Extracted data entries:
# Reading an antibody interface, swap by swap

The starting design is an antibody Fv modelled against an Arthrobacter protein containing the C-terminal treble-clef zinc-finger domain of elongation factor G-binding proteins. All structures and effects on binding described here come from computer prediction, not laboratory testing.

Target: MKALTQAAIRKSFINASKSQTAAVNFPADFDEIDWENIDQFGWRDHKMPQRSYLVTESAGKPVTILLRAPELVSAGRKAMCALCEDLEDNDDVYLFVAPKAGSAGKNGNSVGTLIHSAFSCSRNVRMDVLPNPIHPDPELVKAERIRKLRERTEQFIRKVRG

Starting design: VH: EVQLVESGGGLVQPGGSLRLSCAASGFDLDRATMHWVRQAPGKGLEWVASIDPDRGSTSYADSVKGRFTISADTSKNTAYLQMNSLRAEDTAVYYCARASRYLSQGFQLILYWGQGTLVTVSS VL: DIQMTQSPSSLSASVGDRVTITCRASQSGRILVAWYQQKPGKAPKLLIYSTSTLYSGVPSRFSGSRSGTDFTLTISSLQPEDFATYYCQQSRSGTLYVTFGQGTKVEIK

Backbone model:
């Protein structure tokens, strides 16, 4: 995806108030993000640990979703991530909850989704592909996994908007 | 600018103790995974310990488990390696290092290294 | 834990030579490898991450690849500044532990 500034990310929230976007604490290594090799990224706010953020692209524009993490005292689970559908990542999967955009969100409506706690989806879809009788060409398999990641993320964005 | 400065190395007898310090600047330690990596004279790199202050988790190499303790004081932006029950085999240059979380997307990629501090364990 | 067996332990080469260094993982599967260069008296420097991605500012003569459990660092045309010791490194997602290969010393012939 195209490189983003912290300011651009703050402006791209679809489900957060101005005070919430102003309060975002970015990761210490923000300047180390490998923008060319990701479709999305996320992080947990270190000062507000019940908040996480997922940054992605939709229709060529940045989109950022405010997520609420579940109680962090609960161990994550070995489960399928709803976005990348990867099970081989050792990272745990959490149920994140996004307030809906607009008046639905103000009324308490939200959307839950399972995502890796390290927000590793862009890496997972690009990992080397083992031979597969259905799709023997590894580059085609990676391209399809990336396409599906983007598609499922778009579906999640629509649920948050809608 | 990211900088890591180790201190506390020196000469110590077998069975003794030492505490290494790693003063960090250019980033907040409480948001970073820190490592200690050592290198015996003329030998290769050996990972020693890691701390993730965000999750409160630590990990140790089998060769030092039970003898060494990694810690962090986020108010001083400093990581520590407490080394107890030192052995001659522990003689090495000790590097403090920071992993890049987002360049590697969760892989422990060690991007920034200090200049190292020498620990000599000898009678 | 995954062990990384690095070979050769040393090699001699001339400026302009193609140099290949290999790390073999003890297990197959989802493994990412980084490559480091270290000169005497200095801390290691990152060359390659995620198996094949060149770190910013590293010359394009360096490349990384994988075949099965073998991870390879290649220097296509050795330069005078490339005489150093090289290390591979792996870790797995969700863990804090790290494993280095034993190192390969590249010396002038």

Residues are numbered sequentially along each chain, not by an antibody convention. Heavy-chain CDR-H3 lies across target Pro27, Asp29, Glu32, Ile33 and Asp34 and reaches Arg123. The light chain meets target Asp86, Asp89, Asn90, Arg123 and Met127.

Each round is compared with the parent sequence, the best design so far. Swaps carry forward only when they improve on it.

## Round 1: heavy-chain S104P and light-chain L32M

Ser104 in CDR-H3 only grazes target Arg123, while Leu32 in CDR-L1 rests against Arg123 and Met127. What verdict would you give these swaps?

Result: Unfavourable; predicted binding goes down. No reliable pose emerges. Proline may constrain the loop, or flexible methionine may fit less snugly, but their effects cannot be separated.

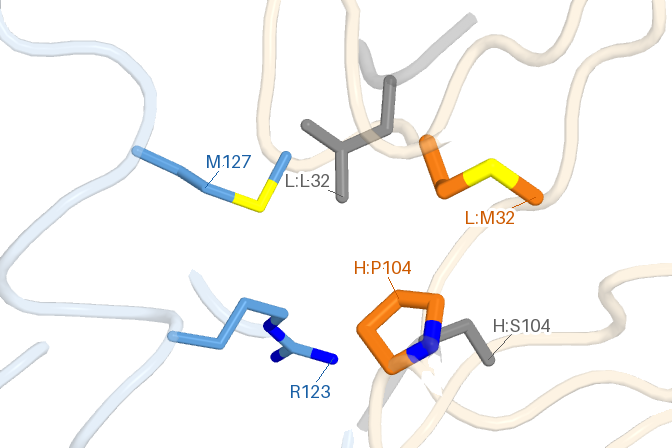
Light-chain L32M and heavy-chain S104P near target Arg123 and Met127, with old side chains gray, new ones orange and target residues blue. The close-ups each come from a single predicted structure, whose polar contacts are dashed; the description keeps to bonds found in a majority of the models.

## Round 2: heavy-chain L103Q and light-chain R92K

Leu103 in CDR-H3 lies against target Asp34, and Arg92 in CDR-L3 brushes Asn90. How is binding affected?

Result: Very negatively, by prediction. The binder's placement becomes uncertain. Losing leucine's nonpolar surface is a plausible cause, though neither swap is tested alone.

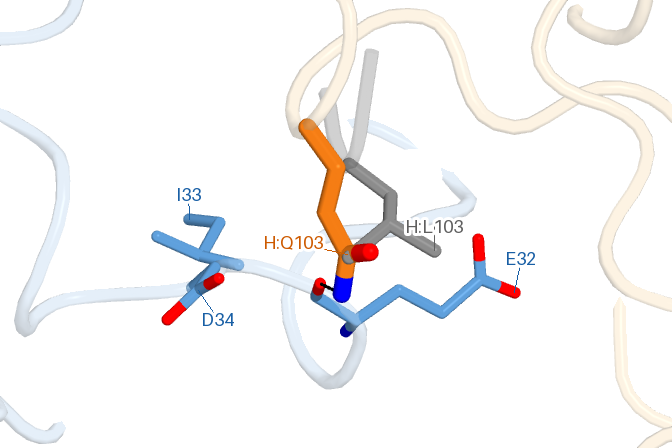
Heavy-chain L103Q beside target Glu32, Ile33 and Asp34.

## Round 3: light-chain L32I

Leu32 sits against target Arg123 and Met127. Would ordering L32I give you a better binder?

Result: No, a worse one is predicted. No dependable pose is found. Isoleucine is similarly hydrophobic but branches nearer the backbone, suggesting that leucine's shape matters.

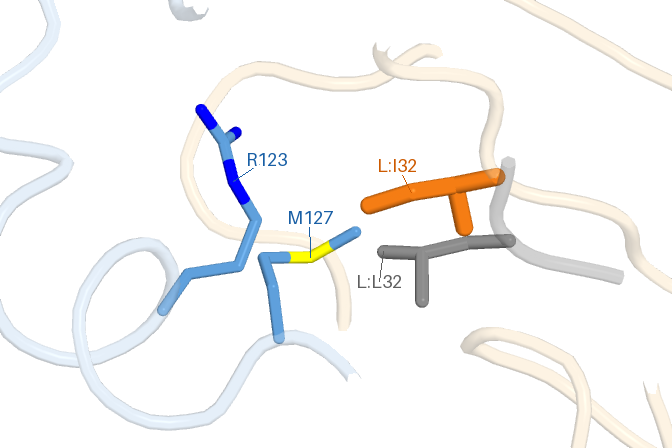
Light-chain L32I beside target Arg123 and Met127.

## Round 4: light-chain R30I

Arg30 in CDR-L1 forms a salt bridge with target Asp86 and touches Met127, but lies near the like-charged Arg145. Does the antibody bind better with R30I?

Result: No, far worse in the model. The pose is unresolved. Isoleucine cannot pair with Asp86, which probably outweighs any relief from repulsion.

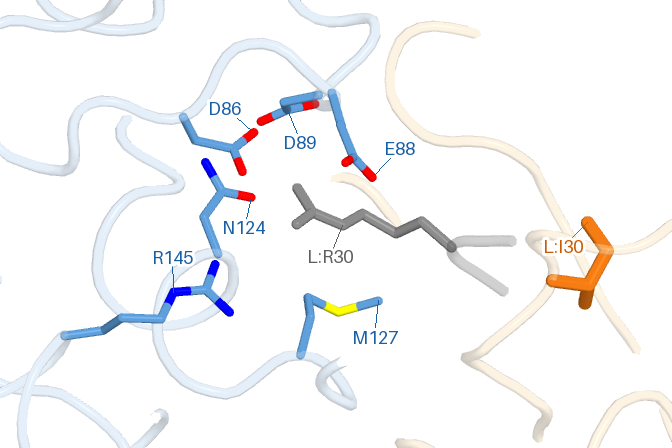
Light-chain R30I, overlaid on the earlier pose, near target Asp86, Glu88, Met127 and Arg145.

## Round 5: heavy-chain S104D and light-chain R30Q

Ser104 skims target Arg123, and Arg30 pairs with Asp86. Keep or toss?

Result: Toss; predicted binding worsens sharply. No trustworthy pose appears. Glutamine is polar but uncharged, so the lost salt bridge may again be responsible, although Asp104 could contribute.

**Work task**:
I'd like the data above duplicated exactly, with no pictures included.

**Exercise answer**:
# Reading an antibody interface, swap by swap

The starting design is an antibody Fv modelled against an Arthrobacter protein containing the C-terminal treble-clef zinc-finger domain of elongation factor G-binding proteins. All structures and effects on binding described here come from computer prediction, not laboratory testing.

Target: MKALTQAAIRKSFINASKSQTAAVNFPADFDEIDWENIDQFGWRDHKMPQRSYLVTESAGKPVTILLRAPELVSAGRKAMCALCEDLEDNDDVYLFVAPKAGSAGKNGNSVGTLIHSAFSCSRNVRMDVLPNPIHPDPELVKAERIRKLRERTEQFIRKVRG

Starting design: VH: EVQLVESGGGLVQPGGSLRLSCAASGFDLDRATMHWVRQAPGKGLEWVASIDPDRGSTSYADSVKGRFTISADTSKNTAYLQMNSLRAEDTAVYYCARASRYLSQGFQLILYWGQGTLVTVSS VL: DIQMTQSPSSLSASVGDRVTITCRASQSGRILVAWYQQKPGKAPKLLIYSTSTLYSGVPSRFSGSRSGTDFTLTISSLQPEDFATYYCQQSRSGTLYVTFGQGTKVEIK

Backbone model:
């Protein structure tokens, strides 16, 4: 995806108030993000640990979703991530909850989704592909996994908007 | 600018103790995974310990488990390696290092290294 | 834990030579490898991450690849500044532990 500034990310929230976007604490290594090799990224706010953020692209524009993490005292689970559908990542999967955009969100409506706690989806879809009788060409398999990641993320964005 | 400065190395007898310090600047330690990596004279790199202050988790190499303790004081932006029950085999240059979380997307990629501090364990 | 067996332990080469260094993982599967260069008296420097991605500012003569459990660092045309010791490194997602290969010393012939 195209490189983003912290300011651009703050402006791209679809489900957060101005005070919430102003309060975002970015990761210490923000300047180390490998923008060319990701479709999305996320992080947990270190000062507000019940908040996480997922940054992605939709229709060529940045989109950022405010997520609420579940109680962090609960161990994550070995489960399928709803976005990348990867099970081989050792990272745990959490149920994140996004307030809906607009008046639905103000009324308490939200959307839950399972995502890796390290927000590793862009890496997972690009990992080397083992031979597969259905799709023997590894580059085609990676391209399809990336396409599906983007598609499922778009579906999640629509649920948050809608 | 990211900088890591180790201190506390020196000469110590077998069975003794030492505490290494790693003063960090250019980033907040409480948001970073820190490592200690050592290198015996003329030998290769050996990972020693890691701390993730965000999750409160630590990990140790089998060769030092039970003898060494990694810690962090986020108010001083400093990581520590407490080394107890030192052995001659522990003689090495000790590097403090920071992993890049987002360049590697969760892989422990060690991007920034200090200049190292020498620990000599000898009678 | 995954062990990384690095070979050769040393090699001699001339400026302009193609140099290949290999790390073999003890297990197959989802493994990412980084490559480091270290000169005497200095801390290691990152060359390659995620198996094949060149770190910013590293010359394009360096490349990384994988075949099965073998991870390879290649220097296509050795330069005078490339005489150093090289290390591979792996870790797995969700863990804090790290494993280095034993190192390969590249010396002038």

Residues are numbered sequentially along each chain, not by an antibody convention. Heavy-chain CDR-H3 lies across target Pro27, Asp29, Glu32, Ile33 and Asp34 and reaches Arg123. The light chain meets target Asp86, Asp89, Asn90, Arg123 and Met127.

Each round is compared with the parent sequence, the best design so far. Swaps carry forward only when they improve on it.

## Round 1: heavy-chain S104P and light-chain L32M

Ser104 in CDR-H3 only grazes target Arg123, while Leu32 in CDR-L1 rests against Arg123 and Met127. What verdict would you give these swaps?

Result: Unfavourable; predicted binding goes down. No reliable pose emerges. Proline may constrain the loop, or flexible methionine may fit less snugly, but their effects cannot be separated.

Light-chain L32M and heavy-chain S104P near target Arg123 and Met127, with old side chains gray, new ones orange and target residues blue. The close-ups each come from a single predicted structure, whose polar contacts are dashed; the description keeps to bonds found in a majority of the models.

## Round 2: heavy-chain L103Q and light-chain R92K

Leu103 in CDR-H3 lies against target Asp34, and Arg92 in CDR-L3 brushes Asn90. How is binding affected?

Result: Very negatively, by prediction. The binder's placement becomes uncertain. Losing leucine's nonpolar surface is a plausible cause, though neither swap is tested alone.

Heavy-chain L103Q beside target Glu32, Ile33 and Asp34.

## Round 3: light-chain L32I

Leu32 sits against target Arg123 and Met127. Would ordering L32I give you a better binder?

Result: No, a worse one is predicted. No dependable pose is found. Isoleucine is similarly hydrophobic but branches nearer the backbone, suggesting that leucine's shape matters.

Light-chain L32I beside target Arg123 and Met127.

## Round 4: light-chain R30I

Arg30 in CDR-L1 forms a salt bridge with target Asp86 and touches Met127, but lies near the like-charged Arg145. Does the antibody bind better with R30I?

Result: No, far worse in the model. The pose is unresolved. Isoleucine cannot pair with Asp86, which probably outweighs any relief from repulsion.

Light-chain R30I, overlaid on the earlier pose, near target Asp86, Glu88, Met127 and Arg145.

## Round 5: heavy-chain S104D and light-chain R30Q

Ser104 skims target Arg123, and Arg30 pairs with Asp86. Keep or toss?

Result: Toss; predicted binding worsens sharply. No trustworthy pose appears. Glutamine is polar but uncharged, so the lost salt bridge may again be responsible, although Asp104 could contribute.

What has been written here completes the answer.